花壇などの区切られた場所でそれぞれがまとまって花を咲かせているのもきれいだけれど、混在しているからこそ、活きてくる色合いや華やぎがあります。その姿を見ているうちに、私たちもこの植物たちのように、多様な個性があって当たり前なのだとしみじみと感じました。
以前、子どもたちが外遊びをしていた時のことです。
こんもりとした茂みの中に空洞がありました。その中にもぐって、数人の子どもたちが出たり入ったりしながら、おままごとをして遊んでいました。
死角となっているので、ちょっと様子を見に行ってのぞいてみると…、なんと、その空洞の上の方にハチの巣があり、ハチが出たり入ったりしていました。
私は慌てて、子どもたちに「ハチの巣があるから、ハチさんに気づかれないように、そ〜っと出よう」と小さな声で促し、事なきを得ました。
その時の子どもたちの様子はというと…特に慌てたり怖がったりすることもなく、静かに淡々と茂みから出て来ました。
あの時のことを思い返すと、私のヒヤリとした感覚をよそに、不思議なくらい子どもたちがハチと共存していた姿が思い出されます。遊び始めてしばらく時間が経っていましたが、ハチも騒いでいた様子はなく、子どもたちも遊びに没頭していたので、あの空間自体にはなんの混乱もありませんでした。
この出来事を目にした時、子どもは“自然”にもっとも近い存在なのかもしれないと思いました。
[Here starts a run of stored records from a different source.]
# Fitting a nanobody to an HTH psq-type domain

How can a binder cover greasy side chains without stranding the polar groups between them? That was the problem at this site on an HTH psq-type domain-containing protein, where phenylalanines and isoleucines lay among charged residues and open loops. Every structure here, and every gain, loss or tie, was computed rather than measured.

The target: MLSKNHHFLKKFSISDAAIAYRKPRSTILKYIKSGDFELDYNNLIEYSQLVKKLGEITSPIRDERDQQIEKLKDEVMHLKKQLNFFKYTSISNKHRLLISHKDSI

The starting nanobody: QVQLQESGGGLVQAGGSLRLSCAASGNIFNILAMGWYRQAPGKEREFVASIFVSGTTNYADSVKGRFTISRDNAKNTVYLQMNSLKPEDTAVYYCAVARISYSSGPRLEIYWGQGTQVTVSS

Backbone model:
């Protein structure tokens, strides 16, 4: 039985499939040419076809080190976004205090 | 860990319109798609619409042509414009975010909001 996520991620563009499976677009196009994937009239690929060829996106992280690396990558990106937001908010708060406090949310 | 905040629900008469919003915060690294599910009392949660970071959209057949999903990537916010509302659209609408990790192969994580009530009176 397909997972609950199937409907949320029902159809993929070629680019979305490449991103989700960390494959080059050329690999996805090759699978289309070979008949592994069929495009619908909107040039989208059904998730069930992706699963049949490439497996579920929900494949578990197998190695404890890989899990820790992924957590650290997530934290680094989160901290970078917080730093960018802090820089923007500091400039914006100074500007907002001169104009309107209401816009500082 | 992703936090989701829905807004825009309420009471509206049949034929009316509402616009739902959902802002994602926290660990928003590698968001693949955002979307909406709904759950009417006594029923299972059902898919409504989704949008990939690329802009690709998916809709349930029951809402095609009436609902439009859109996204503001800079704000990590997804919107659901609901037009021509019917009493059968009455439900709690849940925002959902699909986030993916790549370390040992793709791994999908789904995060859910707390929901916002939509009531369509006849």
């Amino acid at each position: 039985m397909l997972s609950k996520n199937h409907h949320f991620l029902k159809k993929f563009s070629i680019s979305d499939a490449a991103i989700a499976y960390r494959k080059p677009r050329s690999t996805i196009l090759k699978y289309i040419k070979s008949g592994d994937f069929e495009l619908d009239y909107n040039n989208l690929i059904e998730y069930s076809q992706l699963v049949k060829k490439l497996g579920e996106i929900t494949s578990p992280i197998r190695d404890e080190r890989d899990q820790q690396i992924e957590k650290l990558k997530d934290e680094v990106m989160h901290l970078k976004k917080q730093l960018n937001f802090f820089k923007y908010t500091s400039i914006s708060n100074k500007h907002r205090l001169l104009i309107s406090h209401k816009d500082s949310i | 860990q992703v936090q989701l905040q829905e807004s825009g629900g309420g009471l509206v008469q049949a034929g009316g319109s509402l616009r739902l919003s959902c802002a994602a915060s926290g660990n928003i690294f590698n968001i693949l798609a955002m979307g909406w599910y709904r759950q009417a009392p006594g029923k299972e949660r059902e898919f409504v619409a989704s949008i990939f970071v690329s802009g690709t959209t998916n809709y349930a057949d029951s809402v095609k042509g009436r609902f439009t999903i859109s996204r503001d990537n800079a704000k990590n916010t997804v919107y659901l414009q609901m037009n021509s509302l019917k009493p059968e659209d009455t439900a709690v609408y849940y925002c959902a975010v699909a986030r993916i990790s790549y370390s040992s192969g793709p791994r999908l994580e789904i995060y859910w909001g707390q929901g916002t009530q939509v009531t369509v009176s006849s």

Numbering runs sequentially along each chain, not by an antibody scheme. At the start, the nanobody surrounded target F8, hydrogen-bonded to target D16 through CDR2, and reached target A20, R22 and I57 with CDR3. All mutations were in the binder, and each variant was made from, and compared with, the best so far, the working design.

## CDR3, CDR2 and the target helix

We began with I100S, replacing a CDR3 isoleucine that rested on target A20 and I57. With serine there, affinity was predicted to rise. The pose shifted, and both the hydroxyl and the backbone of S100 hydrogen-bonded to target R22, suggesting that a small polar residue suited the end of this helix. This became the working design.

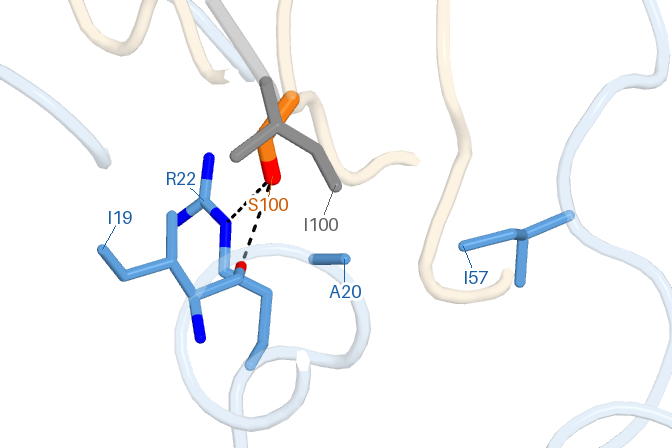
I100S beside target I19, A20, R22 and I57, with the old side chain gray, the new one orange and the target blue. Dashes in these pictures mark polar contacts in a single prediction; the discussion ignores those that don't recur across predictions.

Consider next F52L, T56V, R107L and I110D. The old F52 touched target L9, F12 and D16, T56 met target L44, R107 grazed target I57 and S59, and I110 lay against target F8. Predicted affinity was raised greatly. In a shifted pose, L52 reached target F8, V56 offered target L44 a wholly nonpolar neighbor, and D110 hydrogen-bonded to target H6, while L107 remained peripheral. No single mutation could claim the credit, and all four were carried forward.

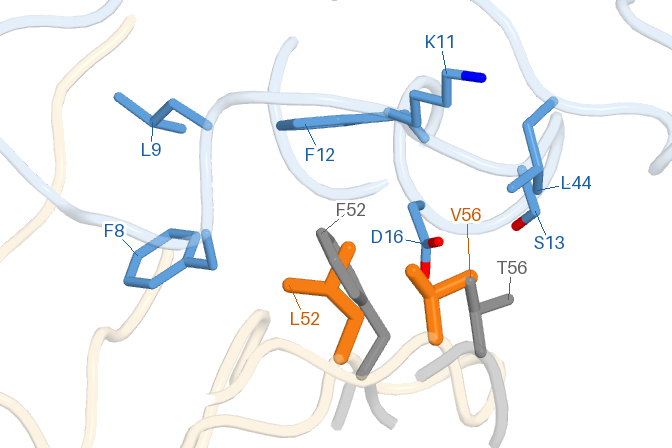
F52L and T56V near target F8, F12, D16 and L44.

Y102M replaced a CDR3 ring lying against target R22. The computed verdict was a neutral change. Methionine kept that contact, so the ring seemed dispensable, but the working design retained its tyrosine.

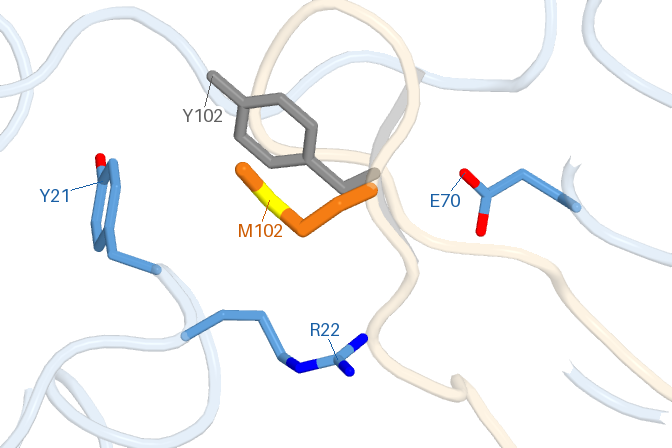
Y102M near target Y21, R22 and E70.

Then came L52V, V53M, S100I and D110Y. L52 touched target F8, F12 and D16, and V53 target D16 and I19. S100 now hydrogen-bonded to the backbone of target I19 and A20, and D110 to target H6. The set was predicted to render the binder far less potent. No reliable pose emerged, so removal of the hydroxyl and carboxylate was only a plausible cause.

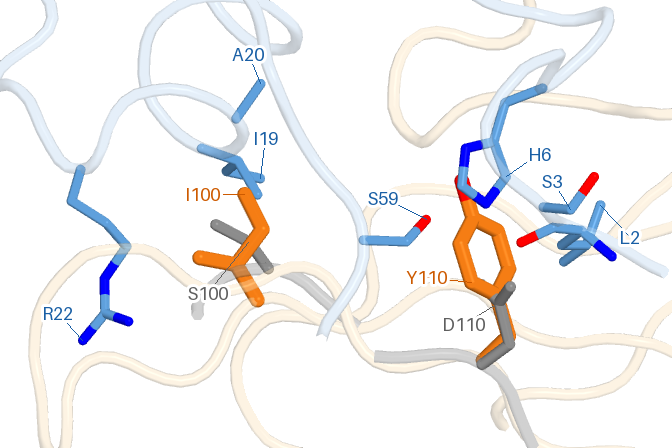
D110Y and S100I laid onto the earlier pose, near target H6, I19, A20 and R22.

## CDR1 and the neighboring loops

そして私たちヒトは、自然の一部なのだと思っています。
多様な存在を受け入れてくれる大きな懐を持つ“自然”に包まれながら、子どもも大人も過ごす。そういう環境でこそ、一人一人の多様な個性が光ってくるのではないでしょうか。
“自然”の中でヒトが存在し、バランスを取っていくことが大切だと、私が拠点にしているスペースのあの雑多な庭を眺めながら想いを巡らせていました。